◆ Exercise details
Word for word, output the data, with none of its pictures.

[Stored items]
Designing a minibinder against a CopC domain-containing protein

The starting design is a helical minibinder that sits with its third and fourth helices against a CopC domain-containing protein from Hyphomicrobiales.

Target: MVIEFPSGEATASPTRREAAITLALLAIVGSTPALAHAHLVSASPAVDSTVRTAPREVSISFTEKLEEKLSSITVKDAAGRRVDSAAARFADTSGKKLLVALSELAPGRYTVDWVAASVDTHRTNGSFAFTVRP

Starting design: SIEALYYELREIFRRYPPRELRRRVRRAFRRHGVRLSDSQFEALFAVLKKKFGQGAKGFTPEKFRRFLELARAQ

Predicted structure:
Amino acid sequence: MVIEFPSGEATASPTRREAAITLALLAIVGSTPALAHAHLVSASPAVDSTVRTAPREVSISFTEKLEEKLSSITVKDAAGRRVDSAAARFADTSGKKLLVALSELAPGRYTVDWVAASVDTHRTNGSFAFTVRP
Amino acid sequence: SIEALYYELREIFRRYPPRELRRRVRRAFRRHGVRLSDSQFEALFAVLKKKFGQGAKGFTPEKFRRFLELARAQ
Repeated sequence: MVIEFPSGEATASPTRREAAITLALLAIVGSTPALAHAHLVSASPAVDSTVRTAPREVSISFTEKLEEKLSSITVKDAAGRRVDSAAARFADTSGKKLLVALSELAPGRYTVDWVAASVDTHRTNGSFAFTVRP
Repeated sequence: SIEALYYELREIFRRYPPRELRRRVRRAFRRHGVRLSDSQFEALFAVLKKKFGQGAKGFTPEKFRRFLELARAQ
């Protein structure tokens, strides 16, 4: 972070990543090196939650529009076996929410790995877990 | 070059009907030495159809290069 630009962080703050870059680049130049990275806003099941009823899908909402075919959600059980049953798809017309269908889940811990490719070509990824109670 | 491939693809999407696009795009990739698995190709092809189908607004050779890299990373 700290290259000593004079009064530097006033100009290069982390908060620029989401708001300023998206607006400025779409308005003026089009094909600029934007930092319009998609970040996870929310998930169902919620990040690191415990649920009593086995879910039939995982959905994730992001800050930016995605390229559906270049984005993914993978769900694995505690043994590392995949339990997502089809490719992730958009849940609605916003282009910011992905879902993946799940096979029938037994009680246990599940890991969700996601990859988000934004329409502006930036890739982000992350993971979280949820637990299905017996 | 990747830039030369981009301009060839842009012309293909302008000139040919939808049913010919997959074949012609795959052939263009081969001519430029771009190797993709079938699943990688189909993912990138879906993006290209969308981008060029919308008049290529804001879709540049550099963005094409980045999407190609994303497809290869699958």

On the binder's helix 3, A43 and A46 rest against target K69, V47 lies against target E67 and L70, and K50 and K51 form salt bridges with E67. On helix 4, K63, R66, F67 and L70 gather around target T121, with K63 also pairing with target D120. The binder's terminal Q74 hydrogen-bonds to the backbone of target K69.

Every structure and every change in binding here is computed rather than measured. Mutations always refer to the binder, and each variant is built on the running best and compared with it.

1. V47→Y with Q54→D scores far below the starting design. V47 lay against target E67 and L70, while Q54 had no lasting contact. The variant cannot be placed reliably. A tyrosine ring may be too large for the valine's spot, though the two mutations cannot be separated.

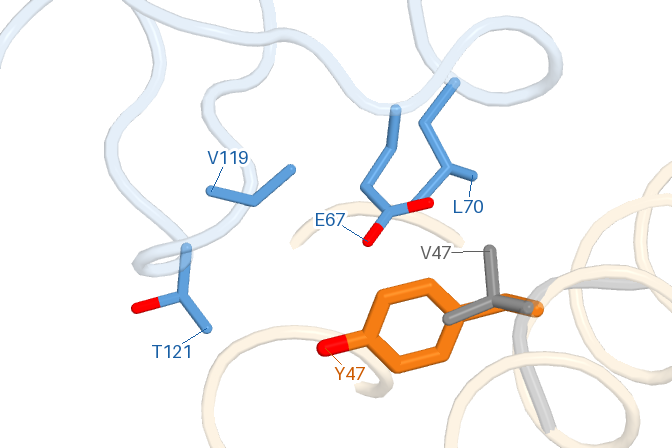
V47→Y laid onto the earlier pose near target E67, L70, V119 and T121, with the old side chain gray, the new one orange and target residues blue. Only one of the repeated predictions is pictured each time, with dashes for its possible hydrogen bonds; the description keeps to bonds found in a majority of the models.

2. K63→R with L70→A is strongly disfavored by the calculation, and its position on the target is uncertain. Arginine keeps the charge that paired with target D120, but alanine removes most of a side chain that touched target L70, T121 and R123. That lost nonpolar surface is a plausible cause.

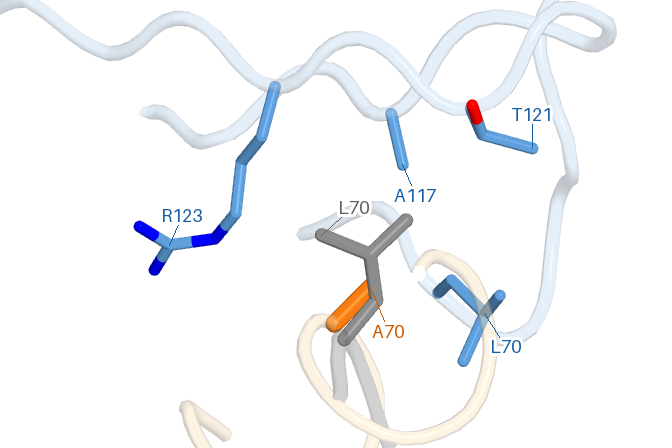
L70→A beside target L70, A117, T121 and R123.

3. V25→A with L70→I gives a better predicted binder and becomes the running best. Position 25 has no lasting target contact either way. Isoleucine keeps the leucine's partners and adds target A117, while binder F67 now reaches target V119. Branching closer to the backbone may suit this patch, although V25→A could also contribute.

◆ Solution
Designing a minibinder against a CopC domain-containing protein

The starting design is a helical minibinder that sits with its third and fourth helices against a CopC domain-containing protein from Hyphomicrobiales.

Target: MVIEFPSGEATASPTRREAAITLALLAIVGSTPALAHAHLVSASPAVDSTVRTAPREVSISFTEKLEEKLSSITVKDAAGRRVDSAAARFADTSGKKLLVALSELAPGRYTVDWVAASVDTHRTNGSFAFTVRP

Starting design: SIEALYYELREIFRRYPPRELRRRVRRAFRRHGVRLSDSQFEALFAVLKKKFGQGAKGFTPEKFRRFLELARAQ

Predicted structure:
Amino acid sequence: MVIEFPSGEATASPTRREAAITLALLAIVGSTPALAHAHLVSASPAVDSTVRTAPREVSISFTEKLEEKLSSITVKDAAGRRVDSAAARFADTSGKKLLVALSELAPGRYTVDWVAASVDTHRTNGSFAFTVRP
Amino acid sequence: SIEALYYELREIFRRYPPRELRRRVRRAFRRHGVRLSDSQFEALFAVLKKKFGQGAKGFTPEKFRRFLELARAQ
Repeated sequence: MVIEFPSGEATASPTRREAAITLALLAIVGSTPALAHAHLVSASPAVDSTVRTAPREVSISFTEKLEEKLSSITVKDAAGRRVDSAAARFADTSGKKLLVALSELAPGRYTVDWVAASVDTHRTNGSFAFTVRP
Repeated sequence: SIEALYYELREIFRRYPPRELRRRVRRAFRRHGVRLSDSQFEALFAVLKKKFGQGAKGFTPEKFRRFLELARAQ
């Protein structure tokens, strides 16, 4: 972070990543090196939650529009076996929410790995877990 | 070059009907030495159809290069 630009962080703050870059680049130049990275806003099941009823899908909402075919959600059980049953798809017309269908889940811990490719070509990824109670 | 491939693809999407696009795009990739698995190709092809189908607004050779890299990373 700290290259000593004079009064530097006033100009290069982390908060620029989401708001300023998206607006400025779409308005003026089009094909600029934007930092319009998609970040996870929310998930169902919620990040690191415990649920009593086995879910039939995982959905994730992001800050930016995605390229559906270049984005993914993978769900694995505690043994590392995949339990997502089809490719992730958009849940609605916003282009910011992905879902993946799940096979029938037994009680246990599940890991969700996601990859988000934004329409502006930036890739982000992350993971979280949820637990299905017996 | 990747830039030369981009301009060839842009012309293909302008000139040919939808049913010919997959074949012609795959052939263009081969001519430029771009190797993709079938699943990688189909993912990138879906993006290209969308981008060029919308008049290529804001879709540049550099963005094409980045999407190609994303497809290869699958």

On the binder's helix 3, A43 and A46 rest against target K69, V47 lies against target E67 and L70, and K50 and K51 form salt bridges with E67. On helix 4, K63, R66, F67 and L70 gather around target T121, with K63 also pairing with target D120. The binder's terminal Q74 hydrogen-bonds to the backbone of target K69.

Every structure and every change in binding here is computed rather than measured. Mutations always refer to the binder, and each variant is built on the running best and compared with it.

1. V47→Y with Q54→D scores far below the starting design. V47 lay against target E67 and L70, while Q54 had no lasting contact. The variant cannot be placed reliably. A tyrosine ring may be too large for the valine's spot, though the two mutations cannot be separated.

V47→Y laid onto the earlier pose near target E67, L70, V119 and T121, with the old side chain gray, the new one orange and target residues blue. Only one of the repeated predictions is pictured each time, with dashes for its possible hydrogen bonds; the description keeps to bonds found in a majority of the models.

2. K63→R with L70→A is strongly disfavored by the calculation, and its position on the target is uncertain. Arginine keeps the charge that paired with target D120, but alanine removes most of a side chain that touched target L70, T121 and R123. That lost nonpolar surface is a plausible cause.

L70→A beside target L70, A117, T121 and R123.

3. V25→A with L70→I gives a better predicted binder and becomes the running best. Position 25 has no lasting target contact either way. Isoleucine keeps the leucine's partners and adds target A117, while binder F67 now reaches target V119. Branching closer to the backbone may suit this patch, although V25→A could also contribute.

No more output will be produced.